Le lezioni, spiegano dal Ciofs, saranno articolare in lezioni frontali e in project work per sviluppare il tema del «valore educativo dell’arte» e «l’universo simbolico dal paleocristiano al XIII secolo». Tre i laboratori previsti. Il primo, sul “linguaggio del bello”, svilupperà «la narrazione dell’arte cristiana nei cicli di affreschi e nelle miniature del Trecento: Umanesimo e cultura da Masaccio a Raffaello», il secondo su “Vedere e narrare”, invece, la “realtà e meraviglia nell’arte tra Seicento e Settecento. Astrazione e concetto: due vie della contemporaneità.
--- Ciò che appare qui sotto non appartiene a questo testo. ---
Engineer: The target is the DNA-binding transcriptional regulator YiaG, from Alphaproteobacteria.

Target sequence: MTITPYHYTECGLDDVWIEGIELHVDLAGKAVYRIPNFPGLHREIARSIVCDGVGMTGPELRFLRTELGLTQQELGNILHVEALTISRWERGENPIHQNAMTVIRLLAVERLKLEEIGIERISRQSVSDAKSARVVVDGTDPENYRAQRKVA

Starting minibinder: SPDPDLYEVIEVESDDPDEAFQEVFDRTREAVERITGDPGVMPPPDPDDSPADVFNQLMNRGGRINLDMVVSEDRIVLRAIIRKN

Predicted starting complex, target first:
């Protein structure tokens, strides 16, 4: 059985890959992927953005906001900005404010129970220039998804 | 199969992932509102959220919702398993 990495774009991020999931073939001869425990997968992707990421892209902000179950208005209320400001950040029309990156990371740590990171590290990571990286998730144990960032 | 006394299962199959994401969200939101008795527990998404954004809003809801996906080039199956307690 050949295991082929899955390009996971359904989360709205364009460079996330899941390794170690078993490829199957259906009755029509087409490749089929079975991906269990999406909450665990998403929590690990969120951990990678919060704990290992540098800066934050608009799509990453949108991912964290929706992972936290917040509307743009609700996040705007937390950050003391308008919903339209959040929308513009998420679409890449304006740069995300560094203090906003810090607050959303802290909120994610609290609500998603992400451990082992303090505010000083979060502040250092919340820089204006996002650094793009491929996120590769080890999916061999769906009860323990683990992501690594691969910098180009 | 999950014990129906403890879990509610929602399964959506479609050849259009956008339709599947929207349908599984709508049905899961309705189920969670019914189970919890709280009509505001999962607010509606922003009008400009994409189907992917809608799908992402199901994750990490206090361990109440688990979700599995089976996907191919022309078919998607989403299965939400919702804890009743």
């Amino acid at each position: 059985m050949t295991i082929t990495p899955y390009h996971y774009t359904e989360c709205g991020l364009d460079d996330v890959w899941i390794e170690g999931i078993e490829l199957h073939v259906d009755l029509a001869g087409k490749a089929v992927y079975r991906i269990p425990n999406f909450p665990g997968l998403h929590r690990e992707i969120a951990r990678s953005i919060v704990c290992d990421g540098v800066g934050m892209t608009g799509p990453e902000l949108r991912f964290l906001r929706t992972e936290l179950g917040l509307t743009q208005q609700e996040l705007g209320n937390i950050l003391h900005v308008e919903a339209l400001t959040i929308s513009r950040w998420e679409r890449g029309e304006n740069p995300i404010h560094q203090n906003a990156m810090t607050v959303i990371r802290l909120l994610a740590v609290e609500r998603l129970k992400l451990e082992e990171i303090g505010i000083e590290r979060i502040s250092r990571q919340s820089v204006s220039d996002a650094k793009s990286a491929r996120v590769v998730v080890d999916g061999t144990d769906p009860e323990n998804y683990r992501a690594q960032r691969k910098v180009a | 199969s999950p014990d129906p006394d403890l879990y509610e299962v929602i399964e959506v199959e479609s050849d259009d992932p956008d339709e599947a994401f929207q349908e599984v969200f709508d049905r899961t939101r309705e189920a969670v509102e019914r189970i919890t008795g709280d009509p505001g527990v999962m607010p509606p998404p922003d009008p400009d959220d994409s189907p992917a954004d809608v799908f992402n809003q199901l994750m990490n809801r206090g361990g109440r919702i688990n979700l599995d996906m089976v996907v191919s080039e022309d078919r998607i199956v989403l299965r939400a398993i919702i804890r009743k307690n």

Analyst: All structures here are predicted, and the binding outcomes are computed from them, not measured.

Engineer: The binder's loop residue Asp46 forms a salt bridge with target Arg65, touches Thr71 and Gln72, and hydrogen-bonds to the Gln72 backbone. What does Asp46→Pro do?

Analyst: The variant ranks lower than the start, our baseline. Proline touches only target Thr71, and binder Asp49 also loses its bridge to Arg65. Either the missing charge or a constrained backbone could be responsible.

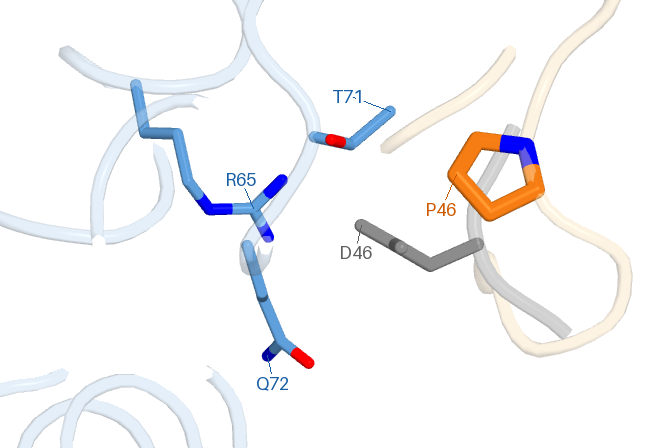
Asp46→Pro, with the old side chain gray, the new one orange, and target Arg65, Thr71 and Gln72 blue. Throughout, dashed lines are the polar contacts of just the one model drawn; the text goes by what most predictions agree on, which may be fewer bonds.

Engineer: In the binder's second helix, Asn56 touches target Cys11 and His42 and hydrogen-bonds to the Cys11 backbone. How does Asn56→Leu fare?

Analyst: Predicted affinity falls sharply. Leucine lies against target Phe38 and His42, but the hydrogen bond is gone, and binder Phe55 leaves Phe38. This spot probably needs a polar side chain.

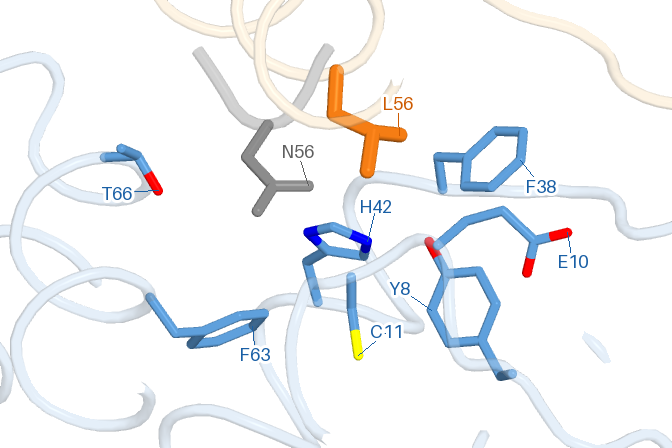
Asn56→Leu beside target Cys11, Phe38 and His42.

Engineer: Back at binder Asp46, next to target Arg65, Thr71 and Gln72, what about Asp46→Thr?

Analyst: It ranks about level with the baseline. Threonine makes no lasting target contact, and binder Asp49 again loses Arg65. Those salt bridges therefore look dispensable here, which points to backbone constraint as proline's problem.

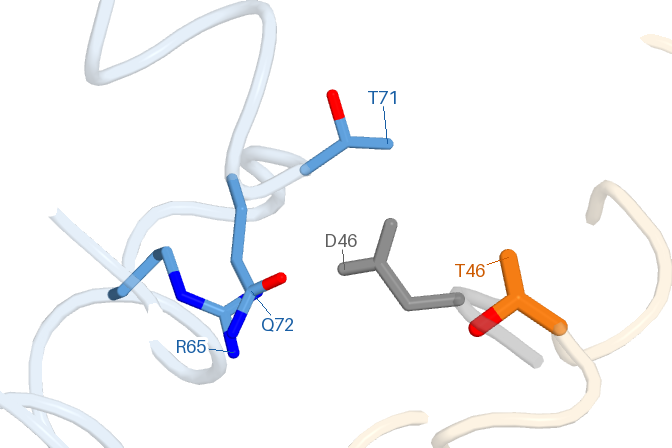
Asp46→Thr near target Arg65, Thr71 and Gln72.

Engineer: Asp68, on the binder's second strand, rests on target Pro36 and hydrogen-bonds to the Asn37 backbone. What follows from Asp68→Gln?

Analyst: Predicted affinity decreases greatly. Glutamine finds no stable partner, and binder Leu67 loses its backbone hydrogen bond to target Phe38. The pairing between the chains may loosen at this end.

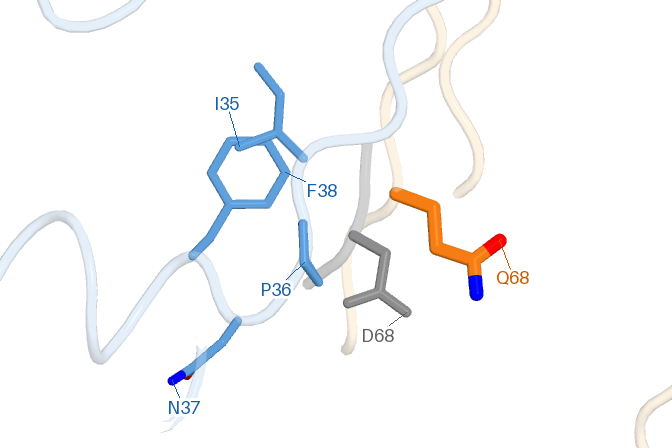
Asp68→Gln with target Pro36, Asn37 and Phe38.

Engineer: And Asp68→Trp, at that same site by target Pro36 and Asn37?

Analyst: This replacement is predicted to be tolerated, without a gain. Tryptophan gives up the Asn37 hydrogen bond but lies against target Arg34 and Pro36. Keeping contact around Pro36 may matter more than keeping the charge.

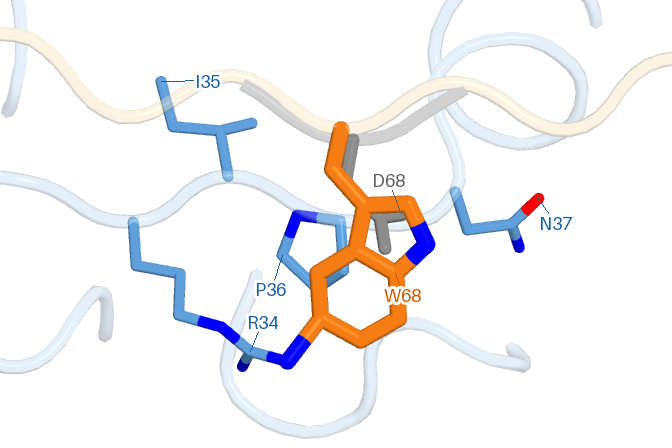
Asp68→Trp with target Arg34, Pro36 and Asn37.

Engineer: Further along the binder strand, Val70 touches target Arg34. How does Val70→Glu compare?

Il terzo laboratorio è incentrato sui “percorsi educativi con le immagini digitali” e offrirà «strumenti e competenze».

L’arte in tutte le sue forme, si legge nella presentazione del corso, «permette lo sviluppo di molteplici abilità e competenze, in particolare favorisce lo spirito di osservazione della realtà e la costruzione dell’identità e dei contesti, sviluppa l’immaginazione, la creatività e l’empatia, matura il senso critico e la capacità di interpretare i simboli, sollecita il dialogo, le relazioni e l’inclusività. Consente, infine, di abitare lo spazio che ci circonda in modo consapevole e autentico nel rispetto dei luoghi e della comunità».